Across these entries, how many lines contain the word "minibinder"? Answer with only the number.

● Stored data

★ ★ ★ ★

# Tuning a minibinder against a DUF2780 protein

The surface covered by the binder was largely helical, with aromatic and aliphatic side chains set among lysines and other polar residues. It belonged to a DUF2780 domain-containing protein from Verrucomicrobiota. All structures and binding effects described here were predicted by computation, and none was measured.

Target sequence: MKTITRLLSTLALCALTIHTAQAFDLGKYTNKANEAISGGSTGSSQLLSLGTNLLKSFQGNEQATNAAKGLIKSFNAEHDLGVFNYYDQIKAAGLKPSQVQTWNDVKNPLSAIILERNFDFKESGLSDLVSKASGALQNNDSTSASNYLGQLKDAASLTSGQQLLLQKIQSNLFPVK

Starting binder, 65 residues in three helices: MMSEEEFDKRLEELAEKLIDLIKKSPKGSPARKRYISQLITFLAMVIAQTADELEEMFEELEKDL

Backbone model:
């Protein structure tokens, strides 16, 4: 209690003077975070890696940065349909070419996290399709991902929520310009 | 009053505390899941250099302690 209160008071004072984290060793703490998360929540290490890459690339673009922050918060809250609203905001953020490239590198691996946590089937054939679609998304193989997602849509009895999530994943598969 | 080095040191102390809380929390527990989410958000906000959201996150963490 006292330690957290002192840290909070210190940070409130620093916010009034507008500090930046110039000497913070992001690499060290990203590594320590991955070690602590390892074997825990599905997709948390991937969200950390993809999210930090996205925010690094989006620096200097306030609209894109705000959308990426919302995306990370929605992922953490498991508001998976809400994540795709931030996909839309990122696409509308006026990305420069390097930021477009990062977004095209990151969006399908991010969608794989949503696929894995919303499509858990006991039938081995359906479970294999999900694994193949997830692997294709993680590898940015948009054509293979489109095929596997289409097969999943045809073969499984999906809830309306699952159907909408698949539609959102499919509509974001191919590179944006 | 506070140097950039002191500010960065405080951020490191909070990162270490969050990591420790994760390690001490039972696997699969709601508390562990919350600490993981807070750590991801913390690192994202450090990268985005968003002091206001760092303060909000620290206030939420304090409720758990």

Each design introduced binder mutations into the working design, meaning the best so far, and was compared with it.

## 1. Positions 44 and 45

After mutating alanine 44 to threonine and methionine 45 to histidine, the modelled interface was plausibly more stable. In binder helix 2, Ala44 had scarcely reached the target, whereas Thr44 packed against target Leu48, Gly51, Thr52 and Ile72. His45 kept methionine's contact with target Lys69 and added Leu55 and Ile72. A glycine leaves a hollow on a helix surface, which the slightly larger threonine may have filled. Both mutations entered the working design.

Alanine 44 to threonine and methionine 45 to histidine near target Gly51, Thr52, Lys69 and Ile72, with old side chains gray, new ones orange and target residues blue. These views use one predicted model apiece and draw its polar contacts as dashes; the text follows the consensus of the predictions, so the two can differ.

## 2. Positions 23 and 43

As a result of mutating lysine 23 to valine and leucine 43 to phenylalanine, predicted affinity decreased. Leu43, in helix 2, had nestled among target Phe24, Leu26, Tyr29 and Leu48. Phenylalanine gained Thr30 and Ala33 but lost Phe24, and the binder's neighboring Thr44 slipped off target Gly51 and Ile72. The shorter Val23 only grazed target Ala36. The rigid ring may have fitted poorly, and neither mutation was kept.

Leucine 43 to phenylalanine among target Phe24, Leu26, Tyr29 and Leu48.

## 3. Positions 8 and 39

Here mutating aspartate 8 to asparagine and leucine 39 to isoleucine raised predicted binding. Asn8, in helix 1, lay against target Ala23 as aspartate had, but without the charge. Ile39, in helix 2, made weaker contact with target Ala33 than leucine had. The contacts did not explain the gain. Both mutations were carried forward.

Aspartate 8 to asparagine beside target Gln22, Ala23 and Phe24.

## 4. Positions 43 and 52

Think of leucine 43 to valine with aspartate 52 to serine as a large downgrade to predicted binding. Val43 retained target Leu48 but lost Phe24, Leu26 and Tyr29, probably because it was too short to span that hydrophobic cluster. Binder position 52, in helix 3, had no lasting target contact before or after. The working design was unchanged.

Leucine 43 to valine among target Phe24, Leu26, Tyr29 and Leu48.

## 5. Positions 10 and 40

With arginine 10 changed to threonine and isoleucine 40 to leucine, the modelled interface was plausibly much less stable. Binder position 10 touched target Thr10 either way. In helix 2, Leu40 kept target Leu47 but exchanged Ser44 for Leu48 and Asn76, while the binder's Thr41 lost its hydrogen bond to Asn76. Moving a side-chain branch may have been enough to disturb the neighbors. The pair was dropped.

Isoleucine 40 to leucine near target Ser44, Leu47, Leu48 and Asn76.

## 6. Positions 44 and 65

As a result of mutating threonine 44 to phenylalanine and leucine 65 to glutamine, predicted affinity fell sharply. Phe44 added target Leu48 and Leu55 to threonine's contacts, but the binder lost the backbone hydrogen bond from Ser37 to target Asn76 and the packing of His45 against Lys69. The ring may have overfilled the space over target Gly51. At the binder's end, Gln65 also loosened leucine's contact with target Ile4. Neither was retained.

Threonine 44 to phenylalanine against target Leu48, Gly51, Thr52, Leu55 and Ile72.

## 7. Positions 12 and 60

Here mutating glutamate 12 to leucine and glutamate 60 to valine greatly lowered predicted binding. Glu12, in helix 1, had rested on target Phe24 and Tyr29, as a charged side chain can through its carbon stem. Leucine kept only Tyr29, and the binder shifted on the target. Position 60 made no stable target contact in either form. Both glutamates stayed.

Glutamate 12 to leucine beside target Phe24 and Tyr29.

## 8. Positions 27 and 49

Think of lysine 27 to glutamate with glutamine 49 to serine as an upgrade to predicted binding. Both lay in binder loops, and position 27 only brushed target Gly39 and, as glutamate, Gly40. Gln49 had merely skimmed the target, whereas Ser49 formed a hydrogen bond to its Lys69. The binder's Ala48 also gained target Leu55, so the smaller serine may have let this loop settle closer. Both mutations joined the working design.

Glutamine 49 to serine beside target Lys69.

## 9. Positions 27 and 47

★ ★ ★ ★

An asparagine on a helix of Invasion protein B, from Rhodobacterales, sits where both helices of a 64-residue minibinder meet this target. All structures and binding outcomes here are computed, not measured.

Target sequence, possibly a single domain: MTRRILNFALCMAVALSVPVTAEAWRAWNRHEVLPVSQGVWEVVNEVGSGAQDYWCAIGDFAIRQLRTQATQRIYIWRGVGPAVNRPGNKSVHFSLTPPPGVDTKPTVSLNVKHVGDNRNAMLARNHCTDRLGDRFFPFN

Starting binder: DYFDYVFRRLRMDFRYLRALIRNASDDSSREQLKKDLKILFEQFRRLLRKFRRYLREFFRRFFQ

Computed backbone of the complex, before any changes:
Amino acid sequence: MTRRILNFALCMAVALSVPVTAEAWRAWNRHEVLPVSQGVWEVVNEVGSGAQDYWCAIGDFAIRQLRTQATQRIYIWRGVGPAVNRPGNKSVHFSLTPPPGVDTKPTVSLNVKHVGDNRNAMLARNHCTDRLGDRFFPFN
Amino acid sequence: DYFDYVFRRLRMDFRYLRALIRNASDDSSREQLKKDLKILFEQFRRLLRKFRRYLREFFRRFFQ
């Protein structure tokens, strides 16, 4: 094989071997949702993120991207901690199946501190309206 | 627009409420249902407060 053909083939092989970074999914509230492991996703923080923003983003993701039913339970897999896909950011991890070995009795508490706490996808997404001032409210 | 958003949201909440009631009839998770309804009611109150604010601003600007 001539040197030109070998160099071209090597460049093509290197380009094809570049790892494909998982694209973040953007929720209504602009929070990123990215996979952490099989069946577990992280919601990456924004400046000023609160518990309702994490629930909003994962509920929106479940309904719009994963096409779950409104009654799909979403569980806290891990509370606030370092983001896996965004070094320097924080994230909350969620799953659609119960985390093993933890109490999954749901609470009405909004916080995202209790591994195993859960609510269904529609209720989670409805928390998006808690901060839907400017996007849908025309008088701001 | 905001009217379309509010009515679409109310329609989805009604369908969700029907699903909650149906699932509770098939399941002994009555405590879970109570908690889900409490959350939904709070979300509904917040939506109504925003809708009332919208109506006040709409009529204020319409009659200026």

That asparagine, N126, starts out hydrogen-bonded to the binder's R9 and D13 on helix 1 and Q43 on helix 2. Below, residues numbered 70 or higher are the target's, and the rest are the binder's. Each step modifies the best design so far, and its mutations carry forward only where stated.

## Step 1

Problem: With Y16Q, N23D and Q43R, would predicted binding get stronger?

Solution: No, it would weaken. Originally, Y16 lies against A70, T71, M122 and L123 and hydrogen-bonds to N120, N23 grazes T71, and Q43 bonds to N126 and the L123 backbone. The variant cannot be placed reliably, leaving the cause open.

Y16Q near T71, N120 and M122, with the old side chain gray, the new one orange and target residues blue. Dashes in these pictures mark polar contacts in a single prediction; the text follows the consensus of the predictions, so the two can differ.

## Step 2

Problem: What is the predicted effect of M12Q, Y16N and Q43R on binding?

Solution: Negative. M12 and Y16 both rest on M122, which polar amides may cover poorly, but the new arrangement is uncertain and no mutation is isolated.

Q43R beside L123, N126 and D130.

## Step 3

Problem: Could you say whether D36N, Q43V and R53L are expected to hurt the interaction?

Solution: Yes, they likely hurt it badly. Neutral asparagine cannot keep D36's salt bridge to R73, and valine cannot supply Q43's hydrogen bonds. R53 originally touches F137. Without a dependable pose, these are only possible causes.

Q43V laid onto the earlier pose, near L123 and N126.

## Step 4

★ ★ ★ ★

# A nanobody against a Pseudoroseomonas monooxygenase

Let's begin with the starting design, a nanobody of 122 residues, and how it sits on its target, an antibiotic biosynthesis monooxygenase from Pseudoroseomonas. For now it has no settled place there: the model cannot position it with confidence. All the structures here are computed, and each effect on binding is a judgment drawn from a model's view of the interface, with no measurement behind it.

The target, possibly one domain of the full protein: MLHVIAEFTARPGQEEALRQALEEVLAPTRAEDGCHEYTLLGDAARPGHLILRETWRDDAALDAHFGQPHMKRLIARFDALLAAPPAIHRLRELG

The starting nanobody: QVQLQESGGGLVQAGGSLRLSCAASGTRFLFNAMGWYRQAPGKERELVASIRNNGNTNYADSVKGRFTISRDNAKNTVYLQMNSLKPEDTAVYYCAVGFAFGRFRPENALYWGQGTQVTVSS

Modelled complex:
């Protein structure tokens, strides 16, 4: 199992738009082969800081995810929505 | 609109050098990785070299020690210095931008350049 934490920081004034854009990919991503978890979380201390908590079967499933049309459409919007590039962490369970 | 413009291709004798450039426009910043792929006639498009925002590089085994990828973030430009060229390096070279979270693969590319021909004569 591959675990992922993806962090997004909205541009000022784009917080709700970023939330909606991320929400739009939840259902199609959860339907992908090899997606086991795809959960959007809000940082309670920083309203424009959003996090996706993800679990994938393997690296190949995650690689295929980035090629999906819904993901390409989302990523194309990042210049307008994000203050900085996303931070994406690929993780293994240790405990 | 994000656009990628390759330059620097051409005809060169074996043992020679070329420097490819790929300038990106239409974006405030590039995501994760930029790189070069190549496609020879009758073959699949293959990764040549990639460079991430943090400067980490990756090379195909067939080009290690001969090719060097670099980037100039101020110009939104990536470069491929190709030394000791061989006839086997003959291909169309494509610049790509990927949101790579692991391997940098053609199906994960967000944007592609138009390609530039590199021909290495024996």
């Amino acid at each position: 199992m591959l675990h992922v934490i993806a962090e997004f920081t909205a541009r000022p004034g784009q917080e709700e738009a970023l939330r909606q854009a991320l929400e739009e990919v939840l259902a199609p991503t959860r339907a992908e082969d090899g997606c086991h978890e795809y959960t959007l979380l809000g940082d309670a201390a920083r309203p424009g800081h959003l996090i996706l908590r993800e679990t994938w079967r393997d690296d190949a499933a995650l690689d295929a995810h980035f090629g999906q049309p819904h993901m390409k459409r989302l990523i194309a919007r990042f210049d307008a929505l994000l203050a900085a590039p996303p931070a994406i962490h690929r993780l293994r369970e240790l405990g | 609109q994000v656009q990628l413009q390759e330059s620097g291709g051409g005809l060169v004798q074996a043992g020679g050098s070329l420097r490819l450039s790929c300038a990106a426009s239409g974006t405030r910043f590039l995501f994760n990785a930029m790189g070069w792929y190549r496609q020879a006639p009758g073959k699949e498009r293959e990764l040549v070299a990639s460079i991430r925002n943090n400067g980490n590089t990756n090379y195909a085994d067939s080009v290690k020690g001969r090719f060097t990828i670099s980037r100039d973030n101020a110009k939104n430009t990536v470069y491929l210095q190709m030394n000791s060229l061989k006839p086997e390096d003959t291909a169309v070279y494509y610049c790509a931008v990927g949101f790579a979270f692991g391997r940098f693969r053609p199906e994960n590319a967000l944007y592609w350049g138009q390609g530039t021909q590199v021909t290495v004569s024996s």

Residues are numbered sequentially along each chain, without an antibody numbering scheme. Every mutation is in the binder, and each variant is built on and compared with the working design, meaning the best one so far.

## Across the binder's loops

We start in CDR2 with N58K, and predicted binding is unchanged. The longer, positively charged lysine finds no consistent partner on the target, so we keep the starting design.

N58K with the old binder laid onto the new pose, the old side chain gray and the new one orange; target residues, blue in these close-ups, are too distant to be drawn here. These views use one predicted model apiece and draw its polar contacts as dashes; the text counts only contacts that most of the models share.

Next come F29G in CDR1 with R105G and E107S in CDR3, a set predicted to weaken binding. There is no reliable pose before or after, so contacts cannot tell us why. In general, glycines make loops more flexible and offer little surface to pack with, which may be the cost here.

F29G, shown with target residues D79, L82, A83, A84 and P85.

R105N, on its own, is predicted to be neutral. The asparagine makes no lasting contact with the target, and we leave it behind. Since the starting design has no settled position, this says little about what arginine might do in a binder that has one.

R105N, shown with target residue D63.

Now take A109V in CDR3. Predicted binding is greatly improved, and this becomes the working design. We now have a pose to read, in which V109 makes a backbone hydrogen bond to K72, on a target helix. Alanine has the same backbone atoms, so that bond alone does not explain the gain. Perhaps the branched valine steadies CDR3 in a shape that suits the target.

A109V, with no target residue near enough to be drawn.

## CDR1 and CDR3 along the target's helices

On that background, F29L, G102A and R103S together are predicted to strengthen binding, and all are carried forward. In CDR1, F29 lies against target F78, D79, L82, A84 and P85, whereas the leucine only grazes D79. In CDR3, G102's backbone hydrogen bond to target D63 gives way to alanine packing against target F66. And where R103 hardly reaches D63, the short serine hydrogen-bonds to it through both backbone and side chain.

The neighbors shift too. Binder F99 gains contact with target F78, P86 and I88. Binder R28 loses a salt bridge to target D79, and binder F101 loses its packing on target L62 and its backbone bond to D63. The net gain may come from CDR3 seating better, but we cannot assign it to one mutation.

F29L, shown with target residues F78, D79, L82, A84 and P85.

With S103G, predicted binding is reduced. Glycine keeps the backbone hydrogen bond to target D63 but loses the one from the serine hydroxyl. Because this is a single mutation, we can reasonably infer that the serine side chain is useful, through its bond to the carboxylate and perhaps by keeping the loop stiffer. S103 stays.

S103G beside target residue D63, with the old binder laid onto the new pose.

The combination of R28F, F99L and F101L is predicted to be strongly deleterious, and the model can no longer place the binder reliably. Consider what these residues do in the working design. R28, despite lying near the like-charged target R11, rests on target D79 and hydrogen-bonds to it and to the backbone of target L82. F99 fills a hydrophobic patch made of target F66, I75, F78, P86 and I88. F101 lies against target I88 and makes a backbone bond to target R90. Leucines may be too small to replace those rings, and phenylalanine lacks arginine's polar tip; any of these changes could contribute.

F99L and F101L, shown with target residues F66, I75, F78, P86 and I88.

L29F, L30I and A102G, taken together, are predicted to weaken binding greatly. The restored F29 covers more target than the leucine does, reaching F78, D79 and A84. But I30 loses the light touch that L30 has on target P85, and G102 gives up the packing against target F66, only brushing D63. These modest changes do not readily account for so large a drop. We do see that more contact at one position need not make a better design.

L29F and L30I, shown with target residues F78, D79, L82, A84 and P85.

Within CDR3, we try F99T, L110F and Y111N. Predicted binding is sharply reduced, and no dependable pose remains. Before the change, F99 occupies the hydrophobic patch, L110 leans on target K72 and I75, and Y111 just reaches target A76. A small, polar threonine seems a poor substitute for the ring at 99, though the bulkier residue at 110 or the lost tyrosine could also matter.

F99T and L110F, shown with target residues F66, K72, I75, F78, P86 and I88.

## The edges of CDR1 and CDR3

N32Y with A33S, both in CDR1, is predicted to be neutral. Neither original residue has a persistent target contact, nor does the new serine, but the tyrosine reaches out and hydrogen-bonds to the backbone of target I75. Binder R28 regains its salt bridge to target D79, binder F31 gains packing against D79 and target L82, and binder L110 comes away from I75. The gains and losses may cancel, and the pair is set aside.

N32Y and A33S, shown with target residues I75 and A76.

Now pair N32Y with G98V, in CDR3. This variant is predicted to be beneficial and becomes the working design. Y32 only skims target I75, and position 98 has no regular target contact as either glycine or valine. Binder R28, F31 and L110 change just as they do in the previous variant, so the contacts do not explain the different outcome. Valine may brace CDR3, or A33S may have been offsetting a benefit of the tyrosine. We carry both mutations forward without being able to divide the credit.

★ ★ ★ ★

● TASK SOLUTION
2